On 30 September 2014, the Olympic Council of Asia (OCA) announced that Malaysian Tai Cheau Xuen had been stripped of her gold medal in the women's nanquan event after she tested positive for sibutramine. As a result, Indonesian Juwita Niza Wasni was awarded the gold, China's Wei Hong was awarded the silver and Indonesia's Ivana Ardelia Irmanto awarded the bronze.

On 3 October 2014, Chinese athlete Zhang Wenxiu had been stripped of her gold medal in the women's hammer throw after she tested positive for the prohibited substance zeranol, However, on 6 May 2015 the Court of Arbitration for Sport reinstated her gold medal on her appeal after ruling that the zeranol came from contaminated food.

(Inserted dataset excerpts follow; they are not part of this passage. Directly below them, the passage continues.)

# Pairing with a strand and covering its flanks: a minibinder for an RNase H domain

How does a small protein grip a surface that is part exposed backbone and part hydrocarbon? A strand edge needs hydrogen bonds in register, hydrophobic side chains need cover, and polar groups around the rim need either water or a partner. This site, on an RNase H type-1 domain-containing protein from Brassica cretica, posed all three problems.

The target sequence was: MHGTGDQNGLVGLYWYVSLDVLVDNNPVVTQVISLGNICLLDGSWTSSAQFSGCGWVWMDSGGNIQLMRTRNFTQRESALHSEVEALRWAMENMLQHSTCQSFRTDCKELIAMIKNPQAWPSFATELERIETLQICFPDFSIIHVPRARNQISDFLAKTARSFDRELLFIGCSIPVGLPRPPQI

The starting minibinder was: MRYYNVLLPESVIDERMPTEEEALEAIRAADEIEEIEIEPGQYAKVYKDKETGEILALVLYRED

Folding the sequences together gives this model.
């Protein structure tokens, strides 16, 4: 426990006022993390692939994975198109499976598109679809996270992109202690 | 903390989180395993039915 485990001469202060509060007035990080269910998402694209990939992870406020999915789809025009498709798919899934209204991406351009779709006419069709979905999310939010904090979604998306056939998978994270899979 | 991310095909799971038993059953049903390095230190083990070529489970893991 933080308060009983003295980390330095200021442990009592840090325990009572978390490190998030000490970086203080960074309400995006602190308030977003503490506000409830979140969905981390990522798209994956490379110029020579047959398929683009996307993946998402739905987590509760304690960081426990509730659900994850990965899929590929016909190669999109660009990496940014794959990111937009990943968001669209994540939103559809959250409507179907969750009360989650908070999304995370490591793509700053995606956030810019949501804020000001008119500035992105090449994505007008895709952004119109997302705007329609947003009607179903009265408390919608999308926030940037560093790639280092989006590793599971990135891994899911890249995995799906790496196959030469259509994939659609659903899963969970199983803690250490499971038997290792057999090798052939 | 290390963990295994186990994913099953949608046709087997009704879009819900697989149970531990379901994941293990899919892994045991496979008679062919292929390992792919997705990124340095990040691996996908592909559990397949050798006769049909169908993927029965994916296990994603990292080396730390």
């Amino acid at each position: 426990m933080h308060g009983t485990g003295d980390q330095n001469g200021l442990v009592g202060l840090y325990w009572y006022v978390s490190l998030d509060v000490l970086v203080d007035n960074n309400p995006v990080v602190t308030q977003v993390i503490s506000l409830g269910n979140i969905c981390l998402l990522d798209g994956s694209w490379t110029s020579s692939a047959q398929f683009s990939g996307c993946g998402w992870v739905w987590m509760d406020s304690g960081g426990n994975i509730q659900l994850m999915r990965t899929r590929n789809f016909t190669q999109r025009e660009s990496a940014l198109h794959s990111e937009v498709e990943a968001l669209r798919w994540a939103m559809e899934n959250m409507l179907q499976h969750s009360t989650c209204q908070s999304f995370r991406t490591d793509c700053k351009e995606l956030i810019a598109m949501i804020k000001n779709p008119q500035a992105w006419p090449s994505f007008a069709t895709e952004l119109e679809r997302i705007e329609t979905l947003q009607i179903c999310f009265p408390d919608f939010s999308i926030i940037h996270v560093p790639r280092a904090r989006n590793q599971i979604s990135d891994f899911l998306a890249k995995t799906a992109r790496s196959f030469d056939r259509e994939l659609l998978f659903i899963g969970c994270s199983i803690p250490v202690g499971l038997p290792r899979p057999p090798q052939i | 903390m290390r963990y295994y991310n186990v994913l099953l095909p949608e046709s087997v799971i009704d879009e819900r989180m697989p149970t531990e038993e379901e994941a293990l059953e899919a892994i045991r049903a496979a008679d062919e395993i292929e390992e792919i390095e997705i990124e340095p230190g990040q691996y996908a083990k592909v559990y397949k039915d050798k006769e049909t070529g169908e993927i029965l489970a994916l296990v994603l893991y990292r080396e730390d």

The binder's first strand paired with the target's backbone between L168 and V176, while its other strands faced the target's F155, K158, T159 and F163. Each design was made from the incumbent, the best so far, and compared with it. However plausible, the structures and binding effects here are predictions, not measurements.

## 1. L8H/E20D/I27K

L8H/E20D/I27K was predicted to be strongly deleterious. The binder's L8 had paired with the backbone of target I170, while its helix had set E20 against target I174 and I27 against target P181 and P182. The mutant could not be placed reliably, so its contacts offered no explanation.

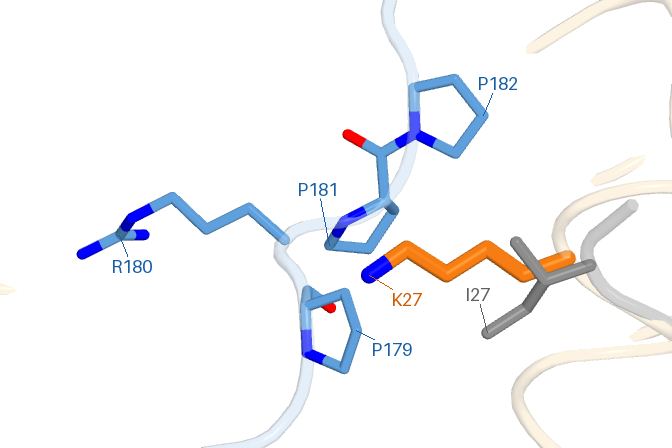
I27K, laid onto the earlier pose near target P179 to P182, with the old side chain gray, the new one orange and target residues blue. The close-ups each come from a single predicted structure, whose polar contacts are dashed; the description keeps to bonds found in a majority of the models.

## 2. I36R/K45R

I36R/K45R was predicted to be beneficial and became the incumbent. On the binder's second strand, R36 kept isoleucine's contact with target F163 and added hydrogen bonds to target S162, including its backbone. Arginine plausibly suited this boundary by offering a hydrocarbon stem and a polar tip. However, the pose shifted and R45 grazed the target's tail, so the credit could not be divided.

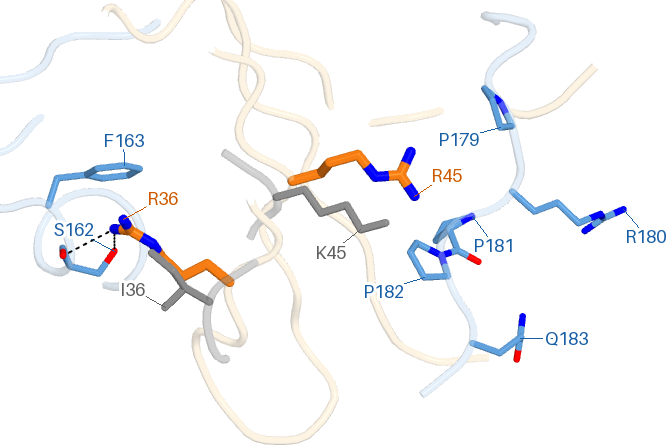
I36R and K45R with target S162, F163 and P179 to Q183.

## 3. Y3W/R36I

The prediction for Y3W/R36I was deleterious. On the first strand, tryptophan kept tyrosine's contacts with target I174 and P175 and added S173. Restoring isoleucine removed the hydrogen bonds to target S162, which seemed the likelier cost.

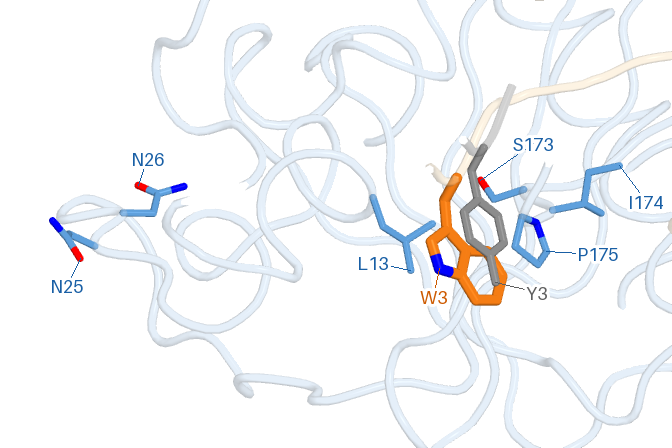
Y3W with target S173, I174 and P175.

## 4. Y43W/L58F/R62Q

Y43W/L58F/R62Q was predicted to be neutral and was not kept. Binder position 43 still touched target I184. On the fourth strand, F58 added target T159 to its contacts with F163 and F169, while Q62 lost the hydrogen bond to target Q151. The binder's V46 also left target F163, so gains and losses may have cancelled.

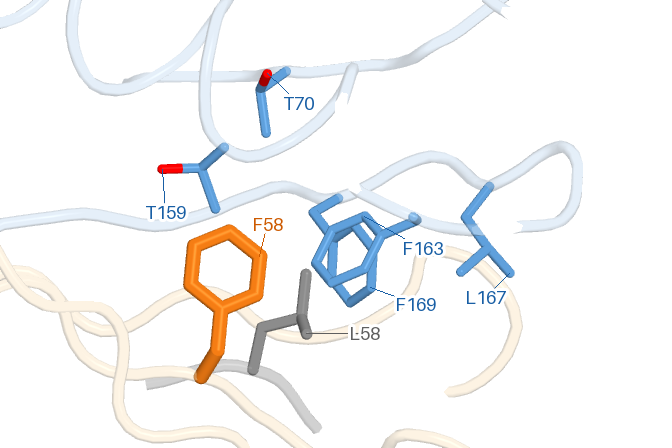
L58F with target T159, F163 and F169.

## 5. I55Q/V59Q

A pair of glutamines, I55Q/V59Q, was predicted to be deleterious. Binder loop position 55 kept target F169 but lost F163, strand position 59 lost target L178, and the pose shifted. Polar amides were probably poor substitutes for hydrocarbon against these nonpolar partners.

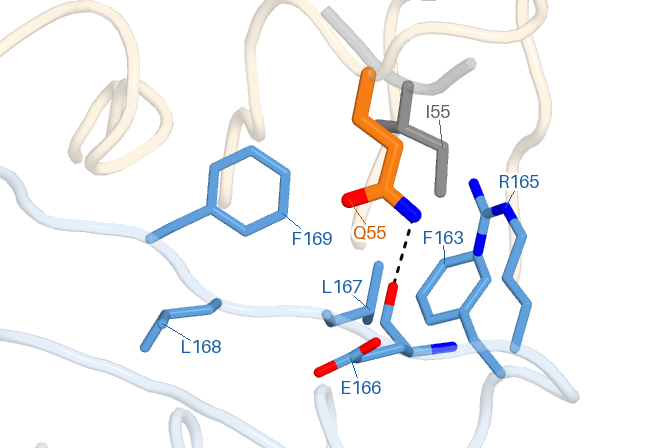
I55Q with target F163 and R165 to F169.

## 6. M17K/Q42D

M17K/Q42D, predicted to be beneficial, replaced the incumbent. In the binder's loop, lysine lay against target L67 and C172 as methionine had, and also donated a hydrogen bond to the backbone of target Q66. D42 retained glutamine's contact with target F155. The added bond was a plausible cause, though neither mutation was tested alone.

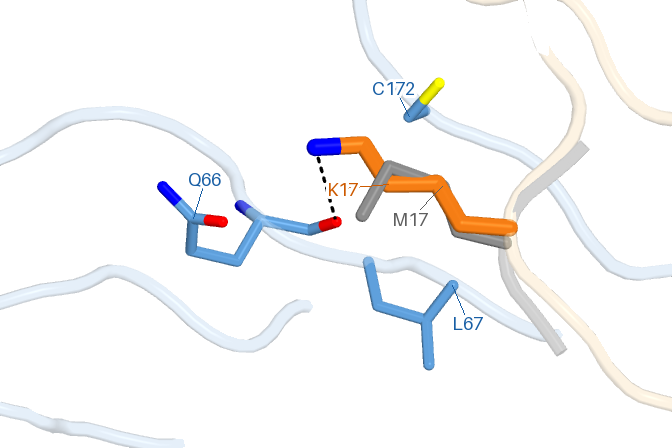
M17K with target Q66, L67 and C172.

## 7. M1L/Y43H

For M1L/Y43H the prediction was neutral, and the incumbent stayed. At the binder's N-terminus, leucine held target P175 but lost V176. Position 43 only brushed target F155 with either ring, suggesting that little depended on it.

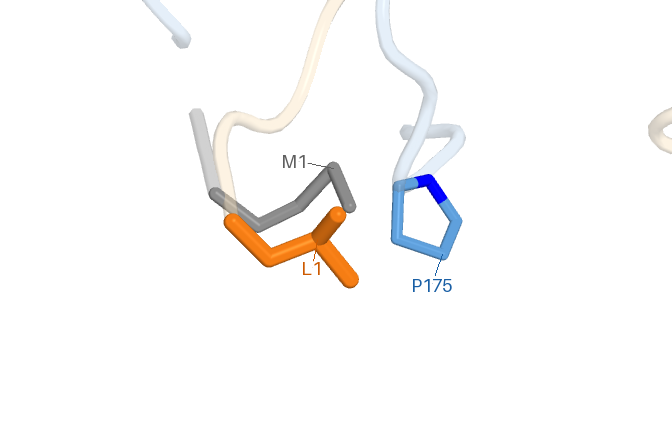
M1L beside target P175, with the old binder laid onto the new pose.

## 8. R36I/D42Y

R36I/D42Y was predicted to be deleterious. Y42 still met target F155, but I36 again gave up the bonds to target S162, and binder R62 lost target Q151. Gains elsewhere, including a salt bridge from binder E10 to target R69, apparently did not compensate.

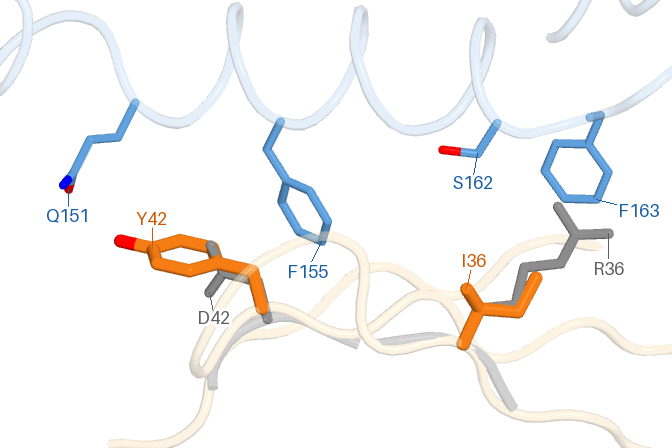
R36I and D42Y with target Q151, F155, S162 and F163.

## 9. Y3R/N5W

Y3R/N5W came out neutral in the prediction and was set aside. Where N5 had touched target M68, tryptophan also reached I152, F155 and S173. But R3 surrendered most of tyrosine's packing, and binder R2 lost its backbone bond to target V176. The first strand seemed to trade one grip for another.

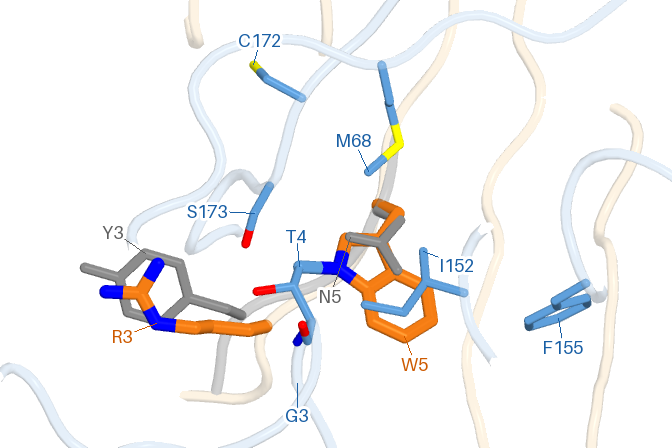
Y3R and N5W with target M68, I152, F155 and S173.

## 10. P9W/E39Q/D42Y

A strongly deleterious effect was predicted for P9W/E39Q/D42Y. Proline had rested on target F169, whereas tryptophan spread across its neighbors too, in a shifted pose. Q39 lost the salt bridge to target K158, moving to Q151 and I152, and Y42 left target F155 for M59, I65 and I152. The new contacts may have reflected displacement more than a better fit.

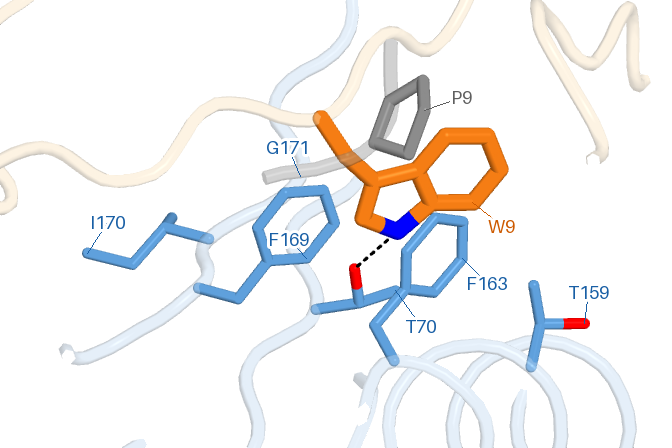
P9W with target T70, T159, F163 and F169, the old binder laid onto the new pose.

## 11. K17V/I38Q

On 27 May 2015, South Korean Park Tae-hwan had been stripped of his six medals after he tested positive for nebido before the games. Park participated in 6 events in the swimming competition, Men’s 4 × 100 m Medley relay Final (3rd place); Men’s 100 m Freestyle Final (2nd place); Men’s 4 × 100 m Freestyle Relay Final (3rd place); Men’s 4 × 200 m Freestyle Relay Final (3rd place); Men’s 200 m Freestyle Final (3rd place), Men’s 400 m Freestyle Final (3rd place).